An electro-graf is a graffiti piece or throw-up that uses conductive spray-paint and magnet paint to embed movable LED display electronics. The following pages describe the materials and processes used to create the prototype indoor and outdoor interactive electro-grafs created in the lab at Eyebeam.
After you have chosen a location and time to execute your piece, you need to apply the magnet paint. If you are using the Magic Wall paint indoors, you can just apply the paint with a brush or roller. You need to paint on 2-4 coats for a reliable, robust magnetic attraction.
If you intend to add a topcoat to the electro-graf, like in the case of the prototype indoor electro-graf, you need to put masking tape on the circuit stencil to create contact pads. These are where the LED leads or the wires will make contact with spray-on conductive traces and close the circuit.
Once you have taped the contact pads, you can apply the topcoat.Now, you can use an exacto blade, tweezer or small screwdriver to remove the tape over the contact areas. Once the tape is removed, use the multimeter to test the traces conductivity and resistance.
Components like wire, LEDs and circuit boards can be taped, epoxied or screwed into the wall.

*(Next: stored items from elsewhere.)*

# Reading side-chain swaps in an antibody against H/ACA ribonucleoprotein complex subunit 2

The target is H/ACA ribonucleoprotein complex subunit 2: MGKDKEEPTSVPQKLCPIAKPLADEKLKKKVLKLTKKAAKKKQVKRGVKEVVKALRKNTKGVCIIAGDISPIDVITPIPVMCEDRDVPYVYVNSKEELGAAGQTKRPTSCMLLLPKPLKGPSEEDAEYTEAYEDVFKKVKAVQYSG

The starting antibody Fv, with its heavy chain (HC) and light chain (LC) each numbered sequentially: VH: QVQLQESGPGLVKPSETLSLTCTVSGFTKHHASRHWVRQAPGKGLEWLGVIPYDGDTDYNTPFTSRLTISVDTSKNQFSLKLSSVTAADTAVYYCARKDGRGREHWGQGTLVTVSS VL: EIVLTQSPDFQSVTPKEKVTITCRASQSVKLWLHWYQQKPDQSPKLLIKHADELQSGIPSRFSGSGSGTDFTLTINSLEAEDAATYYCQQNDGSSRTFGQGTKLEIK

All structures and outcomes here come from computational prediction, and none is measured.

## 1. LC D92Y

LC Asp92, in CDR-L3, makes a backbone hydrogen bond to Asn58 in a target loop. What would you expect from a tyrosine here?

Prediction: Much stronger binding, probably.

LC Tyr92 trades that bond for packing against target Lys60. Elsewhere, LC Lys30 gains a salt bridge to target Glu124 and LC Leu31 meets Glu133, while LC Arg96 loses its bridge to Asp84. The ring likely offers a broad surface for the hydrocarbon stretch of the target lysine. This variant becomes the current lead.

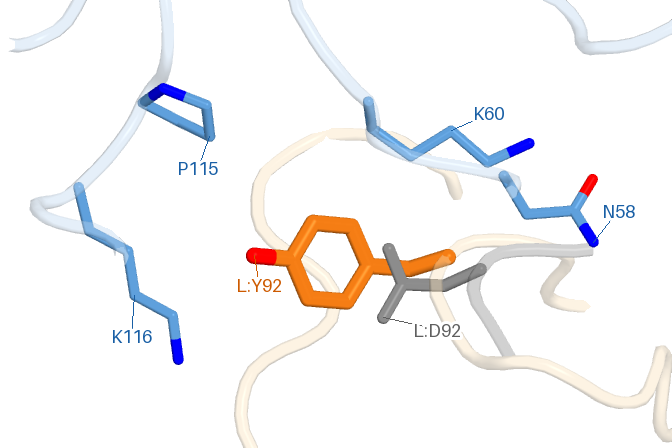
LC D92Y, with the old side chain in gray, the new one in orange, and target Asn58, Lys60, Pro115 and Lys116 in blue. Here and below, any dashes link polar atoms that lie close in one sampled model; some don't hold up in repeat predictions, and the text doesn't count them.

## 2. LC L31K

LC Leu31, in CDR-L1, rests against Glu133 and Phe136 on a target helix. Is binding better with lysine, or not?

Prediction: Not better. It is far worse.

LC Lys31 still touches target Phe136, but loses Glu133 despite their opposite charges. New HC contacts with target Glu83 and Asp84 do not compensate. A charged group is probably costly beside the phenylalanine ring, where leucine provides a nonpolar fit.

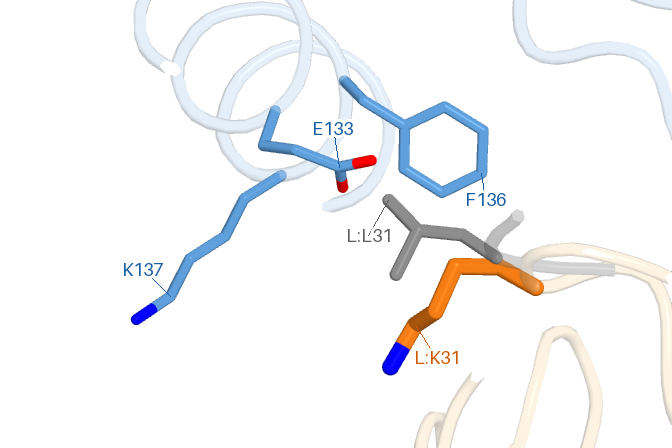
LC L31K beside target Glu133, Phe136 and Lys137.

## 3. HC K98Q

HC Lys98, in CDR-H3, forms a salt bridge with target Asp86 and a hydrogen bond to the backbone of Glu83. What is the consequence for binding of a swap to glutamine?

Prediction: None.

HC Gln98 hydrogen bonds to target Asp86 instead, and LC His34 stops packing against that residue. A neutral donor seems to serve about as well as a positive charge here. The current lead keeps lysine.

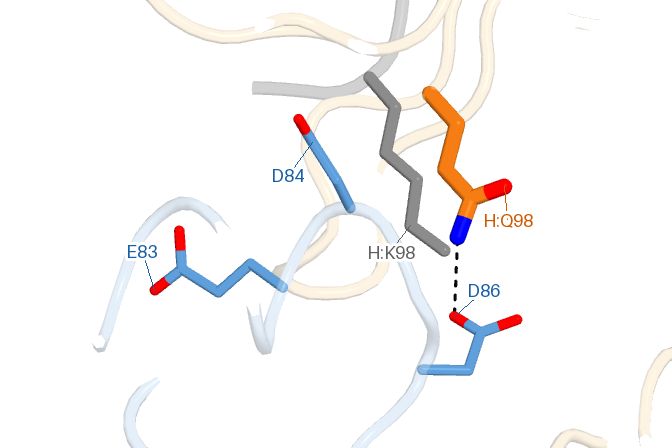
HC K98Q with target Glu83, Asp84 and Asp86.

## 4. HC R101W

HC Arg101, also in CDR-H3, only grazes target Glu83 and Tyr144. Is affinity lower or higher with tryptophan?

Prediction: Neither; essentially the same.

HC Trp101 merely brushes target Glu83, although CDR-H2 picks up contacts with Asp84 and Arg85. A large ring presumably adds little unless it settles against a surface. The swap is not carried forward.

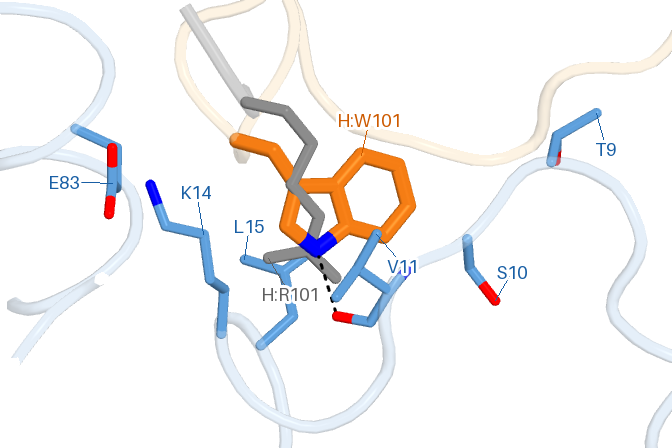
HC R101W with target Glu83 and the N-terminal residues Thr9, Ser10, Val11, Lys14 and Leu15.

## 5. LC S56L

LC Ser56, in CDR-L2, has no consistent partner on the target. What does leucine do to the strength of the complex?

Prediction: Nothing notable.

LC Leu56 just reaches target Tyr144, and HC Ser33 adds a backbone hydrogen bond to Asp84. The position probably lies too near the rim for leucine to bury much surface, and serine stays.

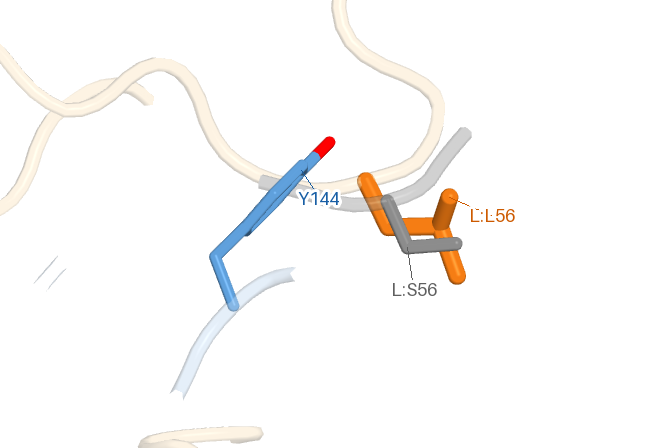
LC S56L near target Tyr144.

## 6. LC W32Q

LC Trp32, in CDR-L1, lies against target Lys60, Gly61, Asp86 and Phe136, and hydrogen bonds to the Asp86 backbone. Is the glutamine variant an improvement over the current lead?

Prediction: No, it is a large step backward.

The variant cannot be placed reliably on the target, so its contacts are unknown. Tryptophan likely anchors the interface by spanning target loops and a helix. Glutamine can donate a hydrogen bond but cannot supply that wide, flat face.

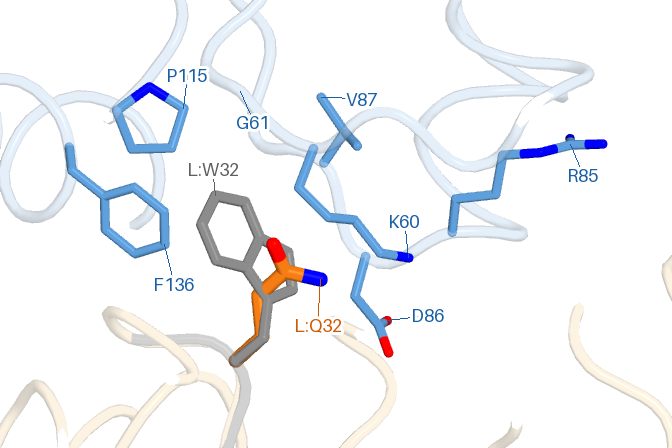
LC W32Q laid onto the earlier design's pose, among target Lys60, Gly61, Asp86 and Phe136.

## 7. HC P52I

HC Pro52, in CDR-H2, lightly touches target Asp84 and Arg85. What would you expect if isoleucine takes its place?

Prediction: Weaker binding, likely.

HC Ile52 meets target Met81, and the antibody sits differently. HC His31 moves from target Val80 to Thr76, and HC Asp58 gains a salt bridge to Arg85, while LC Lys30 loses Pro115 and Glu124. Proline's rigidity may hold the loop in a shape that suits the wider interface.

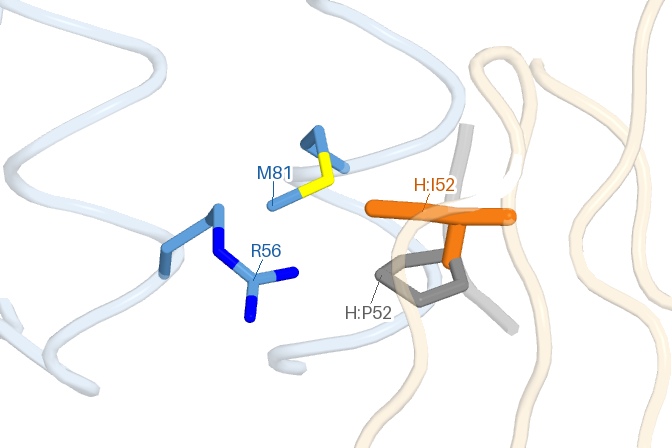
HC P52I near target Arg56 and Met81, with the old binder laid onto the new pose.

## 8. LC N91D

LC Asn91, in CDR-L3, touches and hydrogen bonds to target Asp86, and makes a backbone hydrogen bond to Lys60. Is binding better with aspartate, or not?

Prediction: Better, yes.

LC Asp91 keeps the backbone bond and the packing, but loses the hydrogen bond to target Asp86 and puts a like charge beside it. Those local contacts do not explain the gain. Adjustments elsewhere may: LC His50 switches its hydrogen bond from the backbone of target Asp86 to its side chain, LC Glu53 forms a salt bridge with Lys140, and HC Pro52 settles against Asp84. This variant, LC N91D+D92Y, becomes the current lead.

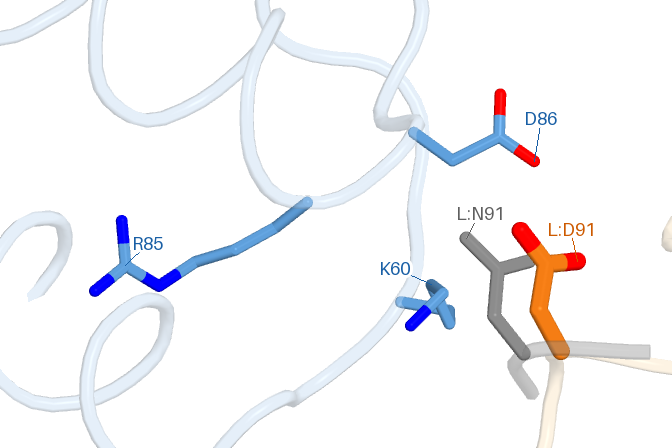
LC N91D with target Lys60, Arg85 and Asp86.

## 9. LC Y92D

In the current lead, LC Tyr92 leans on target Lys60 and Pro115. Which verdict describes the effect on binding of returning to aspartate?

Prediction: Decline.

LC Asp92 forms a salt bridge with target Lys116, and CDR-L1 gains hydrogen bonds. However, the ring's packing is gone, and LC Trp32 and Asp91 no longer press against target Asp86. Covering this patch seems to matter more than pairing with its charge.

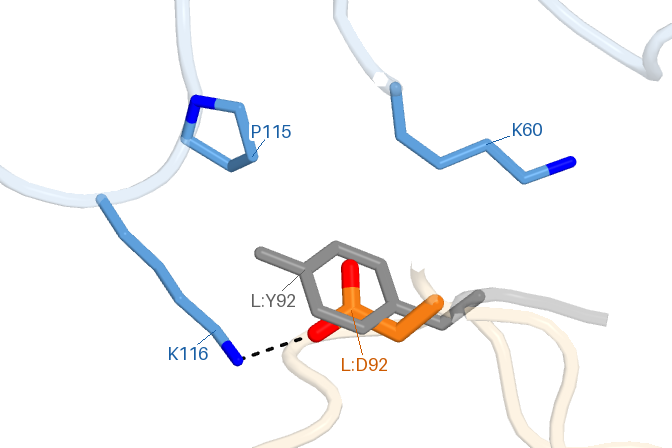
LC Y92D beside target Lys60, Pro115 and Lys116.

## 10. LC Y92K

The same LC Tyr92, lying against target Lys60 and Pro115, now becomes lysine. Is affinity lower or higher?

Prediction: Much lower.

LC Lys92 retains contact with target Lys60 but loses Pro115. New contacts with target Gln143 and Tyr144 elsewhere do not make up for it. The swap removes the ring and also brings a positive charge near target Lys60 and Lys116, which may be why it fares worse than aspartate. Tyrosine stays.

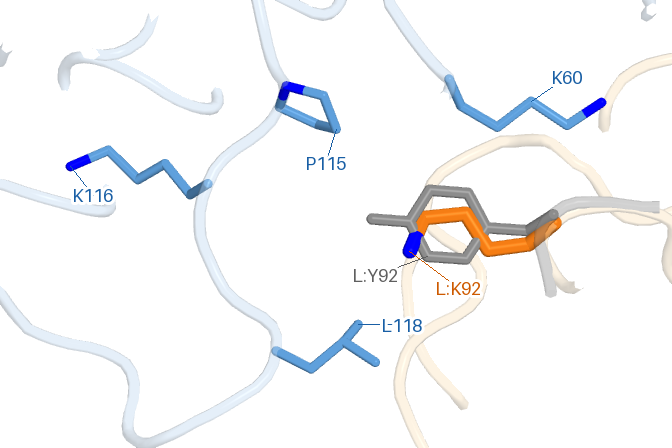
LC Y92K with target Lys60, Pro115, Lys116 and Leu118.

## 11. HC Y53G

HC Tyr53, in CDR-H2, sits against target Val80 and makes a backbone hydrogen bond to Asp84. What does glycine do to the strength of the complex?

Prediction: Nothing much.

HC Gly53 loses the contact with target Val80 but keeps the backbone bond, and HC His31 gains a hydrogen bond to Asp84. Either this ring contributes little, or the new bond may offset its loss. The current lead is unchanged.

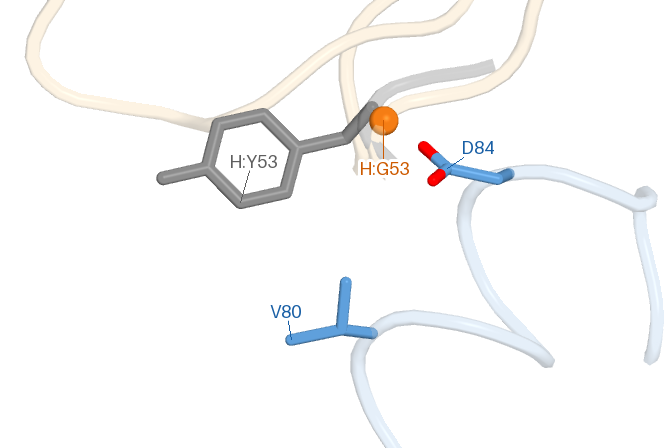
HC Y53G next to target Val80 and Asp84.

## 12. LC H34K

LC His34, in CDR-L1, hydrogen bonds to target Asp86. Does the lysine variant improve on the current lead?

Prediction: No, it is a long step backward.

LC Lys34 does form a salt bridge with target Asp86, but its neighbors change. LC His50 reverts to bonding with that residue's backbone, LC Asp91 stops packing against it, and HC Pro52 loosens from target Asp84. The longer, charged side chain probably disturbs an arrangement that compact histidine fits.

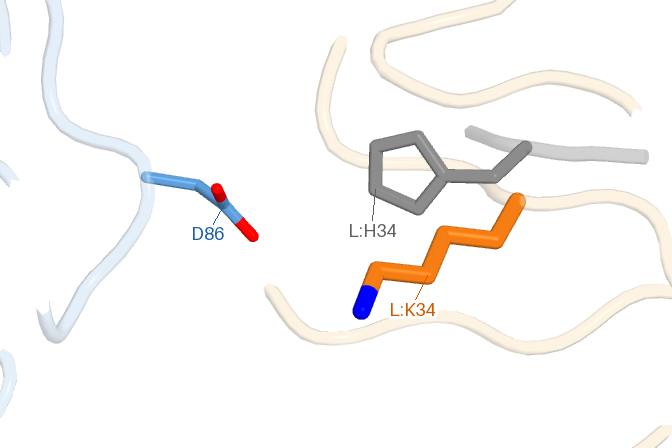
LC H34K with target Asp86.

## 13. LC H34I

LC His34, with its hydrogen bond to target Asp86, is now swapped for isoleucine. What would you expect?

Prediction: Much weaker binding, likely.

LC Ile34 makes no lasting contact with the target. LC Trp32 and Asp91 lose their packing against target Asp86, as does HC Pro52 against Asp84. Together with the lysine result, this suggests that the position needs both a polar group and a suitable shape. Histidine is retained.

Another option is to create a metallic surface on the wall (using magnet paint) and then modify the electronic components by adding rare-earth magnets.I have developed a simple technique for attaching magnets to LEDs using old, used exacto knives.
Now you can put the LEDs on the wall, connect the power supply and any control electronics and turn it on. Depending on your design this could take a second or hours.